══ Given records ══

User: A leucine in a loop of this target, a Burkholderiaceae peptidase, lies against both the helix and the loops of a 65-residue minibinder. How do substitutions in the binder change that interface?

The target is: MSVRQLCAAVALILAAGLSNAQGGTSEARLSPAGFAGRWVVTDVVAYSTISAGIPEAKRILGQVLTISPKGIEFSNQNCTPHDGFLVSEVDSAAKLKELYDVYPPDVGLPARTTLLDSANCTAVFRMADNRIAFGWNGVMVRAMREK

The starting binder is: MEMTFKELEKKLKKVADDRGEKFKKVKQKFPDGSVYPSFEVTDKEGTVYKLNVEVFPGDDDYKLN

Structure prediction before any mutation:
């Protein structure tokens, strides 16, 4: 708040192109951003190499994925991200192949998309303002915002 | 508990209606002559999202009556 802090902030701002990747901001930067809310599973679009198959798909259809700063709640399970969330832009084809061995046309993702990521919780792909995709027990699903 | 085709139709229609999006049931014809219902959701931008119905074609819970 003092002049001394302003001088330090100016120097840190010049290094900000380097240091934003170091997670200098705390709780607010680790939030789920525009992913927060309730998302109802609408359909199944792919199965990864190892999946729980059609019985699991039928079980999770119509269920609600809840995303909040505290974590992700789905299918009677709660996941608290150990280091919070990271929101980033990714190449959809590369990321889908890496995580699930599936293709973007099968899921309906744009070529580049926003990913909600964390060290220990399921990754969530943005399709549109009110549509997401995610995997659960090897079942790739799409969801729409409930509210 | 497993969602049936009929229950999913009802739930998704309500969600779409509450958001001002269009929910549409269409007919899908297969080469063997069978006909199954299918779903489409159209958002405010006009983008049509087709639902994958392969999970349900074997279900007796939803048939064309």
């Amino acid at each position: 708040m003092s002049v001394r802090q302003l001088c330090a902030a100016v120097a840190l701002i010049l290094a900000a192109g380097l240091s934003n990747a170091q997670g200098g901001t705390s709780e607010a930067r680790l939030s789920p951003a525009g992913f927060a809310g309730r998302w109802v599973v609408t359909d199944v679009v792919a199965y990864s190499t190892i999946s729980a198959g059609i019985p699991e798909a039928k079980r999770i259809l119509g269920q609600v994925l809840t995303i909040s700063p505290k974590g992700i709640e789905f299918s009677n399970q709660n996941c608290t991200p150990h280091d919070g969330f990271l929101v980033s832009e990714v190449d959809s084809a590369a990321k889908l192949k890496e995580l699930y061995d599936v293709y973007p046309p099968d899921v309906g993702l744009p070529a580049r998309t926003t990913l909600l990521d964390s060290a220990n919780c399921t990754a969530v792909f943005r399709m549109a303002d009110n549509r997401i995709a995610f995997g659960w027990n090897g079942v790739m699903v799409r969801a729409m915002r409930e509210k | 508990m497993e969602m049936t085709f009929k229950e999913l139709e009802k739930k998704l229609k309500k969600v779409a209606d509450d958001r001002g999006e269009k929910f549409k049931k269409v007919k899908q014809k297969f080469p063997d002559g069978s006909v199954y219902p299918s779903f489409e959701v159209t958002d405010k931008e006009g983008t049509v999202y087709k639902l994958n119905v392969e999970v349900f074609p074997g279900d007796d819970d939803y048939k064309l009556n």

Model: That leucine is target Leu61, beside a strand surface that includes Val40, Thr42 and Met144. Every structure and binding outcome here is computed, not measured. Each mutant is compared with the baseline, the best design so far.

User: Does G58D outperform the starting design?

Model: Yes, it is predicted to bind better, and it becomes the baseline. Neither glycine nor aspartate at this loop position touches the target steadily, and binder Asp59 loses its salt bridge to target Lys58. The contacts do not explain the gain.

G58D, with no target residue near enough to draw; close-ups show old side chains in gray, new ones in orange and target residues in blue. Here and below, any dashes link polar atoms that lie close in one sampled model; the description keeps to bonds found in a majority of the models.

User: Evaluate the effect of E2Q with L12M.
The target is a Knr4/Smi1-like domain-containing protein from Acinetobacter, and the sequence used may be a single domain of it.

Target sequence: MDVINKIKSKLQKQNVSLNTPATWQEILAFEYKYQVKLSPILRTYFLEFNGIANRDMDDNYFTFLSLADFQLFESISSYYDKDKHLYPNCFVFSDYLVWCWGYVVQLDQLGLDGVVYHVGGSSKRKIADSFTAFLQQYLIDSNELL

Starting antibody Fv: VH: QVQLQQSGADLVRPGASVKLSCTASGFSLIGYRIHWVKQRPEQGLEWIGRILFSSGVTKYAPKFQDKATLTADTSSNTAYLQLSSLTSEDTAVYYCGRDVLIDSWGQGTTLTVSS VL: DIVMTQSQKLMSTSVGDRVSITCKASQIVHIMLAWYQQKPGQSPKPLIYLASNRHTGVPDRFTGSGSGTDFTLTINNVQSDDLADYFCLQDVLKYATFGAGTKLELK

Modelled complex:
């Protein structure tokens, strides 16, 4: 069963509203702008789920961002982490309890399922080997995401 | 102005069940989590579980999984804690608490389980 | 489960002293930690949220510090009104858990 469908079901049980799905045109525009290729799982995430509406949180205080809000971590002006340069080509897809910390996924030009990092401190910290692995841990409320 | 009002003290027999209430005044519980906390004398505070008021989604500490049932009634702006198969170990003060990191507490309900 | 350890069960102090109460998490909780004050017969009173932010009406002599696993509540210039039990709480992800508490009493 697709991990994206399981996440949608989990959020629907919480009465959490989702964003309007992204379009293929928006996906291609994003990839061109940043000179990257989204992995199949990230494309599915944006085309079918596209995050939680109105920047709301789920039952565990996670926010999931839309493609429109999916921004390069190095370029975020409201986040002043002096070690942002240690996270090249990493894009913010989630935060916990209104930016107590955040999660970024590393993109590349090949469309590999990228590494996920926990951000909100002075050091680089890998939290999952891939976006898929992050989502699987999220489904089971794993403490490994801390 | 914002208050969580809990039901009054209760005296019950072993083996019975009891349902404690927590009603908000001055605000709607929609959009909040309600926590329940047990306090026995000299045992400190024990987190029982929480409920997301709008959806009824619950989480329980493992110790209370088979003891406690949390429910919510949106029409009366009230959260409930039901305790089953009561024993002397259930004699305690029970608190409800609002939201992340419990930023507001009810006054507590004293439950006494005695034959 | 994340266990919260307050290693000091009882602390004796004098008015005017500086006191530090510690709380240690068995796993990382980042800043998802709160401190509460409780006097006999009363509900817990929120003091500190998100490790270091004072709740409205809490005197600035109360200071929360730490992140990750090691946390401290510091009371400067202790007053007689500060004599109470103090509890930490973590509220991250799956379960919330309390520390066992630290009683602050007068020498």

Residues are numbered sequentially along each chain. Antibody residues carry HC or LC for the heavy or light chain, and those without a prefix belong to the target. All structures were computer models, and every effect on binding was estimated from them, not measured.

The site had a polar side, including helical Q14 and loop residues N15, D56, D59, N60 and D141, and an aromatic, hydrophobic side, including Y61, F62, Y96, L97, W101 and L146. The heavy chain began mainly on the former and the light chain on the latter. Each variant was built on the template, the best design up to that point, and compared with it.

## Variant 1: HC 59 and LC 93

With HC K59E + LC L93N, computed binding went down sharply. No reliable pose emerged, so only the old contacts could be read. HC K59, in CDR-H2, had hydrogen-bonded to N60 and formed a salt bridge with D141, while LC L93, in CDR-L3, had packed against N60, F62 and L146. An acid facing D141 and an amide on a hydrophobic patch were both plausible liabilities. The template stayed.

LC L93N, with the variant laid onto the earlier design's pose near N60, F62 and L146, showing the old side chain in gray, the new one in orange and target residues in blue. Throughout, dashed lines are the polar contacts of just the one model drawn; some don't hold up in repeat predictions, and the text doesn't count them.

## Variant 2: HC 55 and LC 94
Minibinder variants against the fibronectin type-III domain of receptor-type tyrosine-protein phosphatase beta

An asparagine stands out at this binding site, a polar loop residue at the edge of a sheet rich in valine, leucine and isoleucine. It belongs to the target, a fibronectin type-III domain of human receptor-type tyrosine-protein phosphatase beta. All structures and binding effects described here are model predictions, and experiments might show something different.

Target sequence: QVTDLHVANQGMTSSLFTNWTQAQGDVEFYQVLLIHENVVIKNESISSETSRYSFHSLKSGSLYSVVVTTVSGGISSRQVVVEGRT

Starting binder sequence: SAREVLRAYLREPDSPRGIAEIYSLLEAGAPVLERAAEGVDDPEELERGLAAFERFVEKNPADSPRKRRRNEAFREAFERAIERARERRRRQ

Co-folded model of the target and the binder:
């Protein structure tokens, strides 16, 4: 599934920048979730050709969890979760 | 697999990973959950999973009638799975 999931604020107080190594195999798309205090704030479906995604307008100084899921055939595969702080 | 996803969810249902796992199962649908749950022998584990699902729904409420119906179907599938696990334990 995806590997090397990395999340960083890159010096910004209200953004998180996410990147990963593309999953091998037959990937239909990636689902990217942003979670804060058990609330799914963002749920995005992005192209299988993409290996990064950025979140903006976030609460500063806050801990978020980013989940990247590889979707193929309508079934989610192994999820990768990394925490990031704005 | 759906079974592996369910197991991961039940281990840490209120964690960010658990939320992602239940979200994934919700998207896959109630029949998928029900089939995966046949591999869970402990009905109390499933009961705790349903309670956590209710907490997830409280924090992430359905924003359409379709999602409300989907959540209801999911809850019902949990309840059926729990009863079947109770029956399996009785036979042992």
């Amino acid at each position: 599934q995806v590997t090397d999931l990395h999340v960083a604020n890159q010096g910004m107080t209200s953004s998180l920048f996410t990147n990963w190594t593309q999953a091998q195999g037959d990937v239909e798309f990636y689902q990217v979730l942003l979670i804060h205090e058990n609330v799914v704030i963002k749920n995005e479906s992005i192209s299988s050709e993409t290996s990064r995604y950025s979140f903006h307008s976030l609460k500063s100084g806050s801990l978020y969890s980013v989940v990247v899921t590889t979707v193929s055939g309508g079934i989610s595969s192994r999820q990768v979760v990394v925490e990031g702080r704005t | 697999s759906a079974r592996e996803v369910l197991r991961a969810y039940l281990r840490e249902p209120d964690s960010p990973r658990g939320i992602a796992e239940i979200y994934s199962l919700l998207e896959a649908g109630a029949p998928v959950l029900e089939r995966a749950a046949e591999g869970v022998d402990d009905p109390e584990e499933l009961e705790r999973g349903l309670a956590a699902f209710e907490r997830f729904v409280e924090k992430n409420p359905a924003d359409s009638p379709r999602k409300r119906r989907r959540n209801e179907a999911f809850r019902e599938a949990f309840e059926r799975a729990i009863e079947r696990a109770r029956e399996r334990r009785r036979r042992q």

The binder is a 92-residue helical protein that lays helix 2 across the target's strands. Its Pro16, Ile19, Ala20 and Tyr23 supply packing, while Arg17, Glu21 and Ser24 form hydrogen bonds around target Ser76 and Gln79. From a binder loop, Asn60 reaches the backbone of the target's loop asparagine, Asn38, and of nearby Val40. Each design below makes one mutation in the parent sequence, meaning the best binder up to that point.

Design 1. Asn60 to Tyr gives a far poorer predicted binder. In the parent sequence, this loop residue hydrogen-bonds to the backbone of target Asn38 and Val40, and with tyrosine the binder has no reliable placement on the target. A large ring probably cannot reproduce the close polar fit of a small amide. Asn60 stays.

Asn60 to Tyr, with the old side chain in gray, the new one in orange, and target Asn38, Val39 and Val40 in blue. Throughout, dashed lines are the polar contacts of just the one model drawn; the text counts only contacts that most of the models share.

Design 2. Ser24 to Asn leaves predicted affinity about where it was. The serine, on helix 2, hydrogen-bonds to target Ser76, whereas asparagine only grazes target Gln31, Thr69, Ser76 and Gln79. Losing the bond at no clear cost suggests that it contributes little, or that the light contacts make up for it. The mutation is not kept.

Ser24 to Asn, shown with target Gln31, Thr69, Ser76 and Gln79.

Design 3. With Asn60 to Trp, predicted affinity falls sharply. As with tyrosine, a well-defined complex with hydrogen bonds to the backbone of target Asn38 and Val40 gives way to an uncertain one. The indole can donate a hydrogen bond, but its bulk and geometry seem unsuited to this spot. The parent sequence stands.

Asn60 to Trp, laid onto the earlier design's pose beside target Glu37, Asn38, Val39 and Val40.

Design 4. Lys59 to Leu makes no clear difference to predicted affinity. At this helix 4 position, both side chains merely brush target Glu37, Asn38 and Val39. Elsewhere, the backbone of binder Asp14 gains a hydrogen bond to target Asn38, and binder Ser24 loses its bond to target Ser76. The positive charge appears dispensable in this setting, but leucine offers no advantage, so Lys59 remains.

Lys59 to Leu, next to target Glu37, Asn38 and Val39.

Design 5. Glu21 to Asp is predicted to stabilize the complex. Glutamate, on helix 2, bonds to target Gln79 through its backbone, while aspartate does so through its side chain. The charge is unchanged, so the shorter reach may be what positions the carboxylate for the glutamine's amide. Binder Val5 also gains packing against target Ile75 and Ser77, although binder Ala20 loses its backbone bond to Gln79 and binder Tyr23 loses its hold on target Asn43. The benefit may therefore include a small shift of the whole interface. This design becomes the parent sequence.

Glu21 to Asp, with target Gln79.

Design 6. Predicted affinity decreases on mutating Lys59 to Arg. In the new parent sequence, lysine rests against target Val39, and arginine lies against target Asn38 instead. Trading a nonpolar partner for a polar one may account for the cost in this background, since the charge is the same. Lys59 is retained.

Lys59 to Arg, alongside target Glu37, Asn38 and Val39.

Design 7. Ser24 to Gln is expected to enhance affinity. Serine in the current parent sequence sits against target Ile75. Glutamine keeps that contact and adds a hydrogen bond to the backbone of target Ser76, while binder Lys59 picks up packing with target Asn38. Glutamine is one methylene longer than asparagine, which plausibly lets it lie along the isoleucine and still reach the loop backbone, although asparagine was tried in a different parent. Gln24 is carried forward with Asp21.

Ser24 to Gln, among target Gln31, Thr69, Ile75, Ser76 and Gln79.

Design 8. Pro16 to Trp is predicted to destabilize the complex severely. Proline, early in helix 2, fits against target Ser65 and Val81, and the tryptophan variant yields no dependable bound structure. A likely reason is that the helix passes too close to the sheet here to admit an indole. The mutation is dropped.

═══

Work instruction
Could you set down, exactly as written, the lines above between the one holding "Ser24 to Asn, shown" and the one holding "Glu21 to Asp, with target Gln79.", inclusive, and nothing more?

Solution for this task
Ser24 to Asn, shown with target Gln31, Thr69, Ser76 and Gln79.

Design 3. With Asn60 to Trp, predicted affinity falls sharply. As with tyrosine, a well-defined complex with hydrogen bonds to the backbone of target Asn38 and Val40 gives way to an uncertain one. The indole can donate a hydrogen bond, but its bulk and geometry seem unsuited to this spot. The parent sequence stands.

Asn60 to Trp, laid onto the earlier design's pose beside target Glu37, Asn38, Val39 and Val40.

Design 4. Lys59 to Leu makes no clear difference to predicted affinity. At this helix 4 position, both side chains merely brush target Glu37, Asn38 and Val39. Elsewhere, the backbone of binder Asp14 gains a hydrogen bond to target Asn38, and binder Ser24 loses its bond to target Ser76. The positive charge appears dispensable in this setting, but leucine offers no advantage, so Lys59 remains.

Lys59 to Leu, next to target Glu37, Asn38 and Val39.

Design 5. Glu21 to Asp is predicted to stabilize the complex. Glutamate, on helix 2, bonds to target Gln79 through its backbone, while aspartate does so through its side chain. The charge is unchanged, so the shorter reach may be what positions the carboxylate for the glutamine's amide. Binder Val5 also gains packing against target Ile75 and Ser77, although binder Ala20 loses its backbone bond to Gln79 and binder Tyr23 loses its hold on target Asn43. The benefit may therefore include a small shift of the whole interface. This design becomes the parent sequence.

Glu21 to Asp, with target Gln79.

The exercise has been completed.